Suppose we want to predict the blood concentration of a substance during the 20-hour period following oral ingestion of 100 mg of the substance. Let’s assume that the oral absorption rate constant (\(k_{01}\)) is 1.0 h\(^{-1}\), the clearance rate constant (\(k_{12}\)) is 0.5 h\(^{-1}\), and the volume of distribution scaling constant (\(V_\textrm{d}^\textrm{C}\)) is 0.1 L/kg. These are the default values of those model parameters given in the model specification file, and we can verify this with the following commands.

pk1_mod$parms
#>  A0_init  A1_init  A2_init AUC_init      VdC      k01      k12 
#>    100.0      0.0      0.0      0.0      0.1      1.0      0.5
pk1_mod$Y0
#>  A0  A1  A2 AUC 
#> 100   0   0   0

Suppose the animal being dosed has a body mass of 0.25 kg initially (i.e., at the beginning of the simulation) and a body mass of 1.0 kg 20 hours later. (Admittedly, this is a large relative increase in body mass over a 20-hour period, but serves to illustrate the diluting effect of increased body mass on concentration, as we shall see.) We can define a matrix that lists the values of the body mass at various times. The default behavior of the deSolve integrators is to use linear interpolation to determine values of input variables at times that are not listed, but other options are available. We can create an appropriate input variable matrix for our simulation (and examine it) using the following commands.

# Define body mass input.
M_table <- cbind(times = c(0, 20), M_in = c(0.25, 1.0))
head(M_table)
#>      times M_in
#> [1,]     0 0.25
#> [2,]    20 1.00

We can perform a simulation that provides results for the desired output times (i.e., \(t = 0, 0.1, 0.2, \ldots, 20.0\)) using the following commands.

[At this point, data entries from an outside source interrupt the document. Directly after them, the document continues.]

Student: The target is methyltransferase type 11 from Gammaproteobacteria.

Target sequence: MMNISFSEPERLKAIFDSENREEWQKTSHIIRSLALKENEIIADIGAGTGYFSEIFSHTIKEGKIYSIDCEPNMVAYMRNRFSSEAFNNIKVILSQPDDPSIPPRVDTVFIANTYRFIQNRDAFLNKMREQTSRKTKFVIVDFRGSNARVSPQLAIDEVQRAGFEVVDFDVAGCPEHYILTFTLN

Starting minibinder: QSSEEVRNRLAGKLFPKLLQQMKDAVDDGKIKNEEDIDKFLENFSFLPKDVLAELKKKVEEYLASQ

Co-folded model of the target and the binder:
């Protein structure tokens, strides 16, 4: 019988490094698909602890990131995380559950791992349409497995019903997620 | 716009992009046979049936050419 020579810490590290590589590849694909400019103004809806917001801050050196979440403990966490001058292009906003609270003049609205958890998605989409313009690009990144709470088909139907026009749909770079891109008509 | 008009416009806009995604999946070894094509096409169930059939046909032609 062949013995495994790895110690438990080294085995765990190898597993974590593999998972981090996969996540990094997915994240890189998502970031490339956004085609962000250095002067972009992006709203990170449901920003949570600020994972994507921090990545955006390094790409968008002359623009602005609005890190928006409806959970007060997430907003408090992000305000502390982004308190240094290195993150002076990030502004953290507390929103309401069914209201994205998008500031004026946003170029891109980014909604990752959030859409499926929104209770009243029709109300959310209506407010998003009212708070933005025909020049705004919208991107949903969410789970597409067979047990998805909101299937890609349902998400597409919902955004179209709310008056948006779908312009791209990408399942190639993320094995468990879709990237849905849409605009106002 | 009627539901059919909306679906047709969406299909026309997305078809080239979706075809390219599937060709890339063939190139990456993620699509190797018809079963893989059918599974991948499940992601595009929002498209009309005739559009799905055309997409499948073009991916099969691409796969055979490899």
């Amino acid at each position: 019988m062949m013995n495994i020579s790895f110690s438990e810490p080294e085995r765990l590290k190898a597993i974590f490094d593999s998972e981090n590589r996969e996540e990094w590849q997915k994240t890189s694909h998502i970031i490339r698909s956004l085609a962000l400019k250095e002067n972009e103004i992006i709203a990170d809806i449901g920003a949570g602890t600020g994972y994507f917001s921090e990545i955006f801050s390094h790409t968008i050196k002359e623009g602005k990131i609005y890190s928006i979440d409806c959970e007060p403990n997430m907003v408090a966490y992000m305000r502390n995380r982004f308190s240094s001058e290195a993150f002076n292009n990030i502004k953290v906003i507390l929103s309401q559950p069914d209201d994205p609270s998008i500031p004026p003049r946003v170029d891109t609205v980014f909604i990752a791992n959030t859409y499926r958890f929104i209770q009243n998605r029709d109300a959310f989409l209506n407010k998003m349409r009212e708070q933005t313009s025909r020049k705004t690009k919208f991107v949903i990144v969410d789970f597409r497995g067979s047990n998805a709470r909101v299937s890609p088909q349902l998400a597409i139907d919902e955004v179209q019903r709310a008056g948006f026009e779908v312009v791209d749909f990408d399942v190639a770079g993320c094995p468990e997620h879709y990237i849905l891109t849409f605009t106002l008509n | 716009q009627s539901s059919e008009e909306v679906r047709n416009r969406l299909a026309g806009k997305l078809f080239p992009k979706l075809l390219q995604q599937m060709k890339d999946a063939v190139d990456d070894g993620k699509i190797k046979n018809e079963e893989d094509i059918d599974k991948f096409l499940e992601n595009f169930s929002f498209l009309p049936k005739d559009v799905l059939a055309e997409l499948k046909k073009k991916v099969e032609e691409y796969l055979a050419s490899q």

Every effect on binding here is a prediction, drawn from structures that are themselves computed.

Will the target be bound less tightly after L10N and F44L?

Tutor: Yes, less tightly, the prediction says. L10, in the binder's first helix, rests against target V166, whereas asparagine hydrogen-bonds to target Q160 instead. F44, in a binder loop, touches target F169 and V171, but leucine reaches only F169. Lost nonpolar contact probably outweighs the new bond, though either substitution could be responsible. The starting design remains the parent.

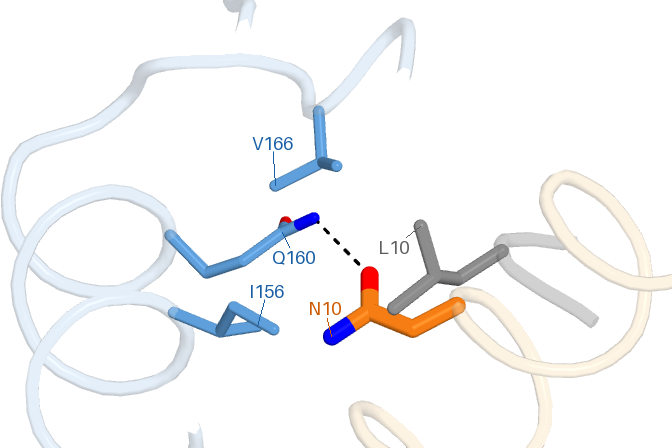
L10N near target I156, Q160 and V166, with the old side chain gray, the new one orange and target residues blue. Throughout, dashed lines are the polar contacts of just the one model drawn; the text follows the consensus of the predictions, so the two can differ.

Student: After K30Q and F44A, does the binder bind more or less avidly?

# Define output times for simulation.
times <- seq(from = 0, to = 20, by = 0.1)

# Run simulation.
out <- pk1_mod$runModel(times, forcings = list(M_table))

We can perform a second simulation for which body mass remains constant at 0.25 kg using the following commands.

# Define body mass input.
M_table2 <- cbind(times = c(0, 20), M_in = c(0.25, 0.25))

# Run simulation.
out2 <- pk1_mod$runModel(times, forcings = list(M_table2))

Examining the Results

The results of the two simulations were stored in “matrix” data structures named out (for the time-varying body mass simulation) and out2 (for the constant body mass simulation). In each matrix, there is one row for each output time, and one column for each state variable and each output variable. The first five rows of out are shown below. Note that the independent variable, which is \(t\) in the case of the classical PK model, is always labeled “time” in the output data structure.

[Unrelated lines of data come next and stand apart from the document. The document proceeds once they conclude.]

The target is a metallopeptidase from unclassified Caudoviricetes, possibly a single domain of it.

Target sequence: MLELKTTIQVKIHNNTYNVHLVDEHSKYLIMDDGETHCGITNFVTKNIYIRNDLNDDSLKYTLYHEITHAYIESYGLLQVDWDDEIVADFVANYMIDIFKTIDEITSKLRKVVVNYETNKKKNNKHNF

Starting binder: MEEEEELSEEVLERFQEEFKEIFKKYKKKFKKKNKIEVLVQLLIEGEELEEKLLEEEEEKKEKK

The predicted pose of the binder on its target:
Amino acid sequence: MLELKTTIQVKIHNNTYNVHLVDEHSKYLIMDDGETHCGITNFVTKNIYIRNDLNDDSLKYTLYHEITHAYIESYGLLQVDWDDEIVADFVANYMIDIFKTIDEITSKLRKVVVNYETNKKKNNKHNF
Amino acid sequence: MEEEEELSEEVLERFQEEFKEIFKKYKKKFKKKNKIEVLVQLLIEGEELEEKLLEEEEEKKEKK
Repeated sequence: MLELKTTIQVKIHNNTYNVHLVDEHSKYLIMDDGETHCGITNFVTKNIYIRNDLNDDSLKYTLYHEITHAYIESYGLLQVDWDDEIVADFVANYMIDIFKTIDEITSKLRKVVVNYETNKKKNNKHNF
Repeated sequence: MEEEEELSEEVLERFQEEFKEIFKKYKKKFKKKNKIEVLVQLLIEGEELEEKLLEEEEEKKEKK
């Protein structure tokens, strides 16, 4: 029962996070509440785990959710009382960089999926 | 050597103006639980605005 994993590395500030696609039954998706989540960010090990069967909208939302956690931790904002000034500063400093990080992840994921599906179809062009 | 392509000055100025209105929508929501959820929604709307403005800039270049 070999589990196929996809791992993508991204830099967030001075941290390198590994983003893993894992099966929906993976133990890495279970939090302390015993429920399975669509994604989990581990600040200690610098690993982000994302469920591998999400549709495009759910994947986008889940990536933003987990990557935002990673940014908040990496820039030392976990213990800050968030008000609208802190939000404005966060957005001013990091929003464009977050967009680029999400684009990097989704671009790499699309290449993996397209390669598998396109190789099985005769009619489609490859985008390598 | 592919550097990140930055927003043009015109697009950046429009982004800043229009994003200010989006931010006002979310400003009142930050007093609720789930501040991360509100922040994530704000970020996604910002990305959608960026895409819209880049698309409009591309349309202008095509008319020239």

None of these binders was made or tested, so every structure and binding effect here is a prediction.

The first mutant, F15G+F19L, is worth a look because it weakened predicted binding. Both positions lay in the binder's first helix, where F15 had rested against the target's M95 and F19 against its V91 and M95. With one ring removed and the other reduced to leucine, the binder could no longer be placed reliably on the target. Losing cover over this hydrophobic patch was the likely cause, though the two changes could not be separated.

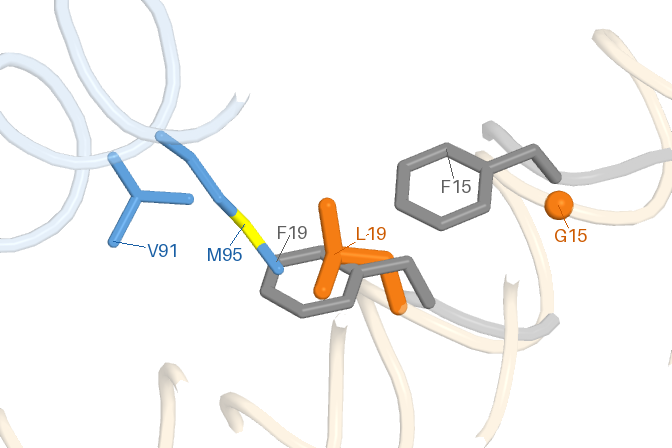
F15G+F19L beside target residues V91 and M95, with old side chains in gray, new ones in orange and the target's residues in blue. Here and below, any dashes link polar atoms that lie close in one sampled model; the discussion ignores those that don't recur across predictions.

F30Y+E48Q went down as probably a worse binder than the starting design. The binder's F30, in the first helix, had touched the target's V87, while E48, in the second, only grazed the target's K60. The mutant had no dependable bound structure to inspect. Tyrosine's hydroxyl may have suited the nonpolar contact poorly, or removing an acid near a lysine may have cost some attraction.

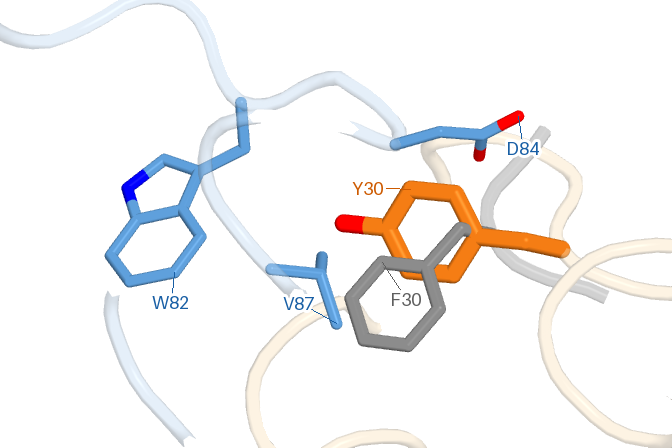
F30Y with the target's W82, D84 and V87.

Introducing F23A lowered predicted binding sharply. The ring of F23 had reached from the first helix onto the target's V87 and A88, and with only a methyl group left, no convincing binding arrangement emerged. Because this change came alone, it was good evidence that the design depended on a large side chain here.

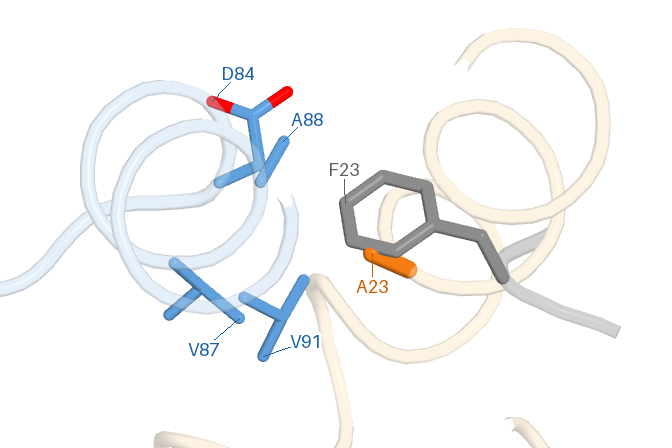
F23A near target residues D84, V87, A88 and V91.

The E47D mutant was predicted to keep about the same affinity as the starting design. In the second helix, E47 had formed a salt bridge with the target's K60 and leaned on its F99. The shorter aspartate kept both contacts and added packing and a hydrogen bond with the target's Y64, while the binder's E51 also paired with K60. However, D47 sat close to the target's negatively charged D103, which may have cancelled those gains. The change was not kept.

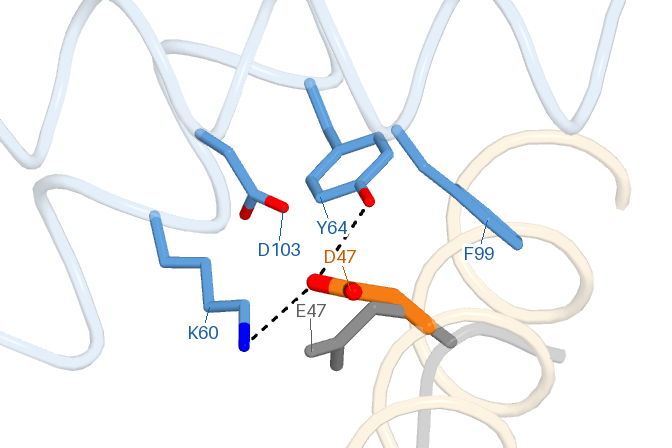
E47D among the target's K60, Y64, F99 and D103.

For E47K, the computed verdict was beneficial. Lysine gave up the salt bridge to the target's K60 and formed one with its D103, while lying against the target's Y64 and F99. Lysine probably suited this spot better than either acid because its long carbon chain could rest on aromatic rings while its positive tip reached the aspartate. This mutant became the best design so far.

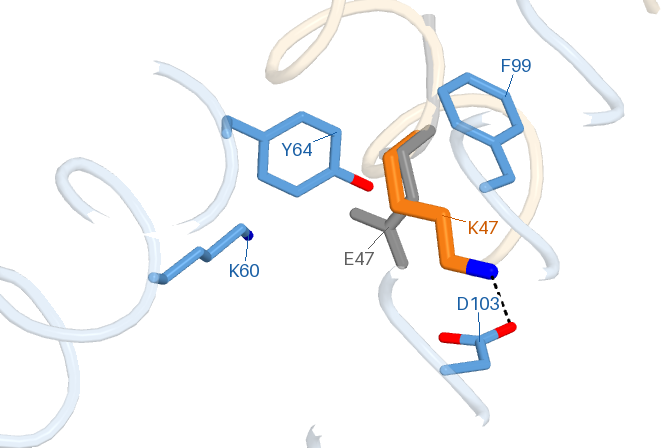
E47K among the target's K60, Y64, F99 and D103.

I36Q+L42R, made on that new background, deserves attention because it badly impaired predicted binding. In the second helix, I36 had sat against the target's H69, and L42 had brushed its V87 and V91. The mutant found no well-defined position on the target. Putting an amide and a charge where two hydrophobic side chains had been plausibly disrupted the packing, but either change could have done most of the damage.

time	A0	A1	A2	AUC	M	Vd	C	Atot
0.0	100.00000	0.000000	0.0000000	0.00000	0.25000	0.025000	0.0000	100
0.1	90.48374	9.278401	0.2378569	18.84155	0.25375	0.025375	365.6513	100
0.2	81.87308	17.221333	0.9055917	71.04782	0.25750	0.025750	668.7896	100
0.3	74.08182	23.977951	1.9402268	150.79692	0.26125	0.026125	917.8163	100
0.4	67.03200	29.682141	3.2858540	253.05336	0.26500	0.026500	1120.0808	100

We can create a visual representation of the simulation results. For example, we can plot the concentration vs. time using the following commands.

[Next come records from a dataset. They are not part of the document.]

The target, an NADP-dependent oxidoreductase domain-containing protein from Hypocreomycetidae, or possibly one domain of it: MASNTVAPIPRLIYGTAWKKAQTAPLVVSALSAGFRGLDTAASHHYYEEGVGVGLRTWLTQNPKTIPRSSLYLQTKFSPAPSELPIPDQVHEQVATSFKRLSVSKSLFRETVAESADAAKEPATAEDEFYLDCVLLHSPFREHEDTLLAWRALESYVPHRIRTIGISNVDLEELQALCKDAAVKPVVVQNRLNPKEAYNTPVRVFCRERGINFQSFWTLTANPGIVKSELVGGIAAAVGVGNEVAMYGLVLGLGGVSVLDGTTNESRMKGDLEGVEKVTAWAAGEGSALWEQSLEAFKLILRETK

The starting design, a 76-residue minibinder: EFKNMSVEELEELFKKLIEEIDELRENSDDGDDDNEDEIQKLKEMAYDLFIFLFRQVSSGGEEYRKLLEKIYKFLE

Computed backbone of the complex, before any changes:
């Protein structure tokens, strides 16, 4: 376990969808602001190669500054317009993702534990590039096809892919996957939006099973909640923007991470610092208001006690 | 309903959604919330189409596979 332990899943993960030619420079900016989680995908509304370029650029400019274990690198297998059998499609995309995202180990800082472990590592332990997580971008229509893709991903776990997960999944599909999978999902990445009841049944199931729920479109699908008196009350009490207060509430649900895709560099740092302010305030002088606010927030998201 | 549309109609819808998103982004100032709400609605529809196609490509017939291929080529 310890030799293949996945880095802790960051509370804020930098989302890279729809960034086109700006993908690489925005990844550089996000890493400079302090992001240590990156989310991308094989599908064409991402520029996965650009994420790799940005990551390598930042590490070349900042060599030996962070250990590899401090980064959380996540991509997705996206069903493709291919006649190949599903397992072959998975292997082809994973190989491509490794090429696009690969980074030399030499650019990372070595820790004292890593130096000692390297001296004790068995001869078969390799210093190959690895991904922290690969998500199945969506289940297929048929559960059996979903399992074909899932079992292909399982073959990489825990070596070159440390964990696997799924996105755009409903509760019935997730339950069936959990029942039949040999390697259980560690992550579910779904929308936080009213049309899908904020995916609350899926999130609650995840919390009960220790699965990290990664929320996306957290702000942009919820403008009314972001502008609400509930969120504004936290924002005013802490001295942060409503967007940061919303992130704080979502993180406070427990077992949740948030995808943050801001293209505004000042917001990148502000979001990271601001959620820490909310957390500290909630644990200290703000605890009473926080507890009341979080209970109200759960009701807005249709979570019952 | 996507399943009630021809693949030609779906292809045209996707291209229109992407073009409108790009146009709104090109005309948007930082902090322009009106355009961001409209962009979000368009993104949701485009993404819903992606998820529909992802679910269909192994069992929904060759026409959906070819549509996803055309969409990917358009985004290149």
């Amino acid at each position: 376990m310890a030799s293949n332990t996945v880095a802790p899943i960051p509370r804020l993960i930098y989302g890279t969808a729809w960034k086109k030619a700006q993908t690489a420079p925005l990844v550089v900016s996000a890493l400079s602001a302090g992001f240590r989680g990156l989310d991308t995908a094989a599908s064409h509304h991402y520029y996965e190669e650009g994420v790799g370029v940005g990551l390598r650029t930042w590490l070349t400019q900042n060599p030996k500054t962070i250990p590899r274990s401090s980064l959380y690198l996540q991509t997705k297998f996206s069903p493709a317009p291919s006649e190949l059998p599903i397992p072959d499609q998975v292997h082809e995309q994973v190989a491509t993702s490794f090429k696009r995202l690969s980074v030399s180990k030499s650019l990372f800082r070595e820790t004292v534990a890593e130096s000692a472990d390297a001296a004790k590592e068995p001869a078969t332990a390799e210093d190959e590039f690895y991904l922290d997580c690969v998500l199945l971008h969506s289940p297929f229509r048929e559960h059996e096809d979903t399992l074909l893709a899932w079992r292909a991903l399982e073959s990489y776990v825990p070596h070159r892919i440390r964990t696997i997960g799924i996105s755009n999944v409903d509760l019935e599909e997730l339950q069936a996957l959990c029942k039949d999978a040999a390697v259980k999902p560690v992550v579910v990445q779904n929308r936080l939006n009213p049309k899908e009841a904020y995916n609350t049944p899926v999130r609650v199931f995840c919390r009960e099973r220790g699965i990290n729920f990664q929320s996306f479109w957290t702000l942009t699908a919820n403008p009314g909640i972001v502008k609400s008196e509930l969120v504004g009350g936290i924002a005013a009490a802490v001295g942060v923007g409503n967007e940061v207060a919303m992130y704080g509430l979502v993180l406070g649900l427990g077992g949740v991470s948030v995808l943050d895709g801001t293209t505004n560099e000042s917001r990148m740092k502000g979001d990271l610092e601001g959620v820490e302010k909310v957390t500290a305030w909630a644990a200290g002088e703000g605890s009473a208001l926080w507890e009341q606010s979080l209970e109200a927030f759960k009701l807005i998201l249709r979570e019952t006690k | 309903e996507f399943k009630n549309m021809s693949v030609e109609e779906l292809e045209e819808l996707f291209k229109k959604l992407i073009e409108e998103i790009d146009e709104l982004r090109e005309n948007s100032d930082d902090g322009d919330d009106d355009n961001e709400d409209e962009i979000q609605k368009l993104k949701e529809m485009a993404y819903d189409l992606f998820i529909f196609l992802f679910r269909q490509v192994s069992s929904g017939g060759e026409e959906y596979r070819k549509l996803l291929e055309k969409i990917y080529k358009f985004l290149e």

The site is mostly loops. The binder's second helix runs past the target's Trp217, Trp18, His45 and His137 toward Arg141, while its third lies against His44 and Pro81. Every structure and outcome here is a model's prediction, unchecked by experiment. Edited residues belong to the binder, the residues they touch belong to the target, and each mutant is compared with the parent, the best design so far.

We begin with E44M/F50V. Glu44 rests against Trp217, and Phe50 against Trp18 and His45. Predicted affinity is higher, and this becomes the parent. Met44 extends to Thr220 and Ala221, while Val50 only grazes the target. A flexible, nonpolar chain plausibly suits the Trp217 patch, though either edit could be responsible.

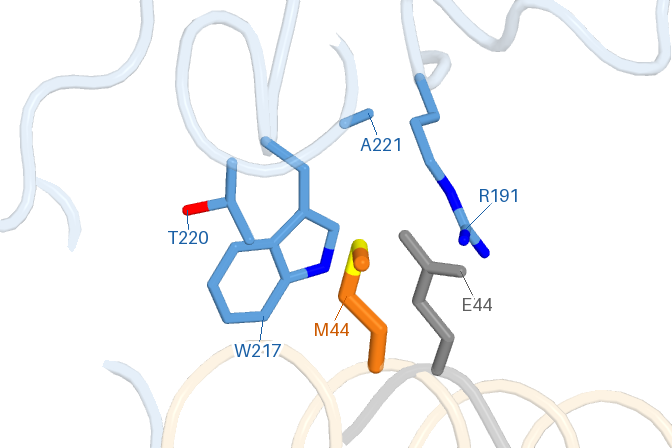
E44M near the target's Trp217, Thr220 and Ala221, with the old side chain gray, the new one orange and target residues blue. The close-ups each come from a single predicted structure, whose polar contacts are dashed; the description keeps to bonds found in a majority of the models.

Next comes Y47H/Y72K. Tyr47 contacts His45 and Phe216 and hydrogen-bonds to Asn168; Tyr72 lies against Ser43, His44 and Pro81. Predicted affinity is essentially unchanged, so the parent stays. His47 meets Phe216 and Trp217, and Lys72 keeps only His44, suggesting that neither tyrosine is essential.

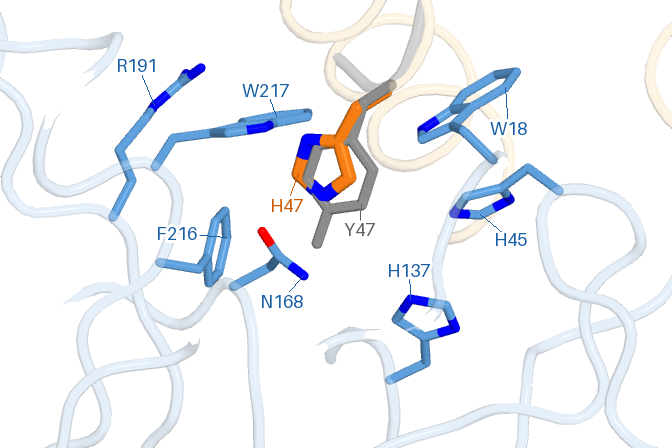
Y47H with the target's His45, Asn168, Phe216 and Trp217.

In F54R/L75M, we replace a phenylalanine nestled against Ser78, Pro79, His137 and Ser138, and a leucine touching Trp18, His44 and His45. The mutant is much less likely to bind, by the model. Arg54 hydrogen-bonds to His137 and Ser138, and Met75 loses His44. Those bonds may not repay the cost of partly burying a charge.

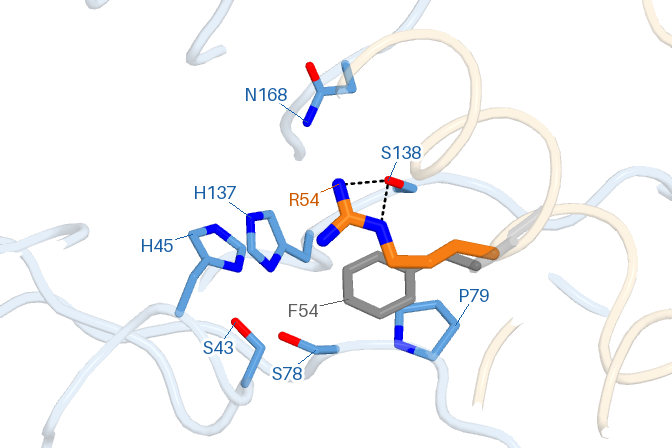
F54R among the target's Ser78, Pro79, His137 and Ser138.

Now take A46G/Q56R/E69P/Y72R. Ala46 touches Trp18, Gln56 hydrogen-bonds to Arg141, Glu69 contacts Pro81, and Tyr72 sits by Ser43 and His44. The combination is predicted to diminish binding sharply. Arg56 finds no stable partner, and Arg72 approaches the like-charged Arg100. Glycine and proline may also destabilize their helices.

# Plot simulation results.
plot(out[, "time"], out[, "C"],
  type = "l", lty = 1, lwd = 2, xlab = "Time (h)",
  ylab = "Concentration (mg/L)", ylim = c(0, 2500)
)
lines(out2[, "time"], out2[, "C"], lty = 2, lwd = 2)
legend("topright",
  legend = c("Varying Body Mass", "Constant Body Mass"),
  lty = c(1, 2), lwd = 2
)

Note that for the “varying body mass” simulation, the increase in body mass had a diluting effect on concentration. That is, concentrations tended to be less for the “varying body mass” scenario than for the “constant body mass” scenario because increases in body mass (\(M\)) and corresponding increases in volume of distribution (\(V_\textrm{d}\)) caused concentration (\(C\)) to decrease more rapidly than would be the case for a constant body mass scenario in which clearance processes alone effect reductions in concentration.